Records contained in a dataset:
++++++++
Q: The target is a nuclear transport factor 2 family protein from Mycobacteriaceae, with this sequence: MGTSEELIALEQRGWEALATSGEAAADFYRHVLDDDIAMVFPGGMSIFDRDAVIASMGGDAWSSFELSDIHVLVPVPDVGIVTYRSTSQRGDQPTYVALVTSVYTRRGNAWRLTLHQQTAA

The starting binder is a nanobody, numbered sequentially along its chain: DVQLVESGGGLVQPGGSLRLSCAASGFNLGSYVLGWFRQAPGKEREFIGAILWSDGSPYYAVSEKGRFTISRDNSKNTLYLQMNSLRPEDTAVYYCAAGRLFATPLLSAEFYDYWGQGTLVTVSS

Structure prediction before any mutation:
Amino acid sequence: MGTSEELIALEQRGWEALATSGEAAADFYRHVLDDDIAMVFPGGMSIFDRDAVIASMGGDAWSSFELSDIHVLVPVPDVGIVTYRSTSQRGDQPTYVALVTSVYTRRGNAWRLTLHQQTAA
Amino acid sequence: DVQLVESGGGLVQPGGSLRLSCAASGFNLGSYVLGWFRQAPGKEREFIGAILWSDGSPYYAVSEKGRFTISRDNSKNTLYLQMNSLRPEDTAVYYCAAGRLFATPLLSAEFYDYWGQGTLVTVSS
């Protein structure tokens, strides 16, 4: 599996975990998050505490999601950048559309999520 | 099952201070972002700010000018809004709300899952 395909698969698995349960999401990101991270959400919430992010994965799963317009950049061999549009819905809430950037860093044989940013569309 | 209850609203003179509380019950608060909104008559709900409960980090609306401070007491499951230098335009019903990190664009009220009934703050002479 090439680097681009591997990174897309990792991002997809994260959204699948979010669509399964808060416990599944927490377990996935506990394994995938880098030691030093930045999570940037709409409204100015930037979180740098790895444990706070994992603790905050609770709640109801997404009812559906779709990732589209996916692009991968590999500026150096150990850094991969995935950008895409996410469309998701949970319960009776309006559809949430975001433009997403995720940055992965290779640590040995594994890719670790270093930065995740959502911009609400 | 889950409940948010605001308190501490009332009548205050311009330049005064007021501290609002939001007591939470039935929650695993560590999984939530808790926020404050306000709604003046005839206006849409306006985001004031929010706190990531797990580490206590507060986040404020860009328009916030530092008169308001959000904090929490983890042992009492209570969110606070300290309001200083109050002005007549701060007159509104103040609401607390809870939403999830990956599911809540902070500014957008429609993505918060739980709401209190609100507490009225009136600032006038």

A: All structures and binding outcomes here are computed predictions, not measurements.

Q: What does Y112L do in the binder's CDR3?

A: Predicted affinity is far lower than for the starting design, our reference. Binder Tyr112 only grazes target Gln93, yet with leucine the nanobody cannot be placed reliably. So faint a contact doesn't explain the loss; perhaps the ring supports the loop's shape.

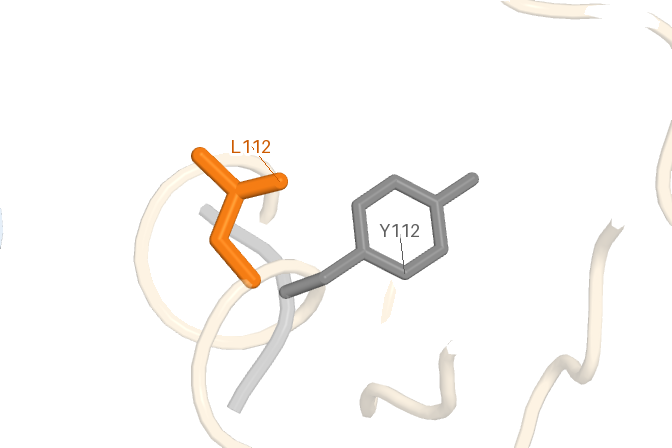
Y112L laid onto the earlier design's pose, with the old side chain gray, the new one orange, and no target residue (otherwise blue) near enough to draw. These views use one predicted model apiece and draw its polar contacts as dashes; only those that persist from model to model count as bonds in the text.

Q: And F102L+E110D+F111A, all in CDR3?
++++++++
**Work instruction:**
Reply with nothing but the number of lines in the data above that contain "Amino".

**Solution to the problem:**
2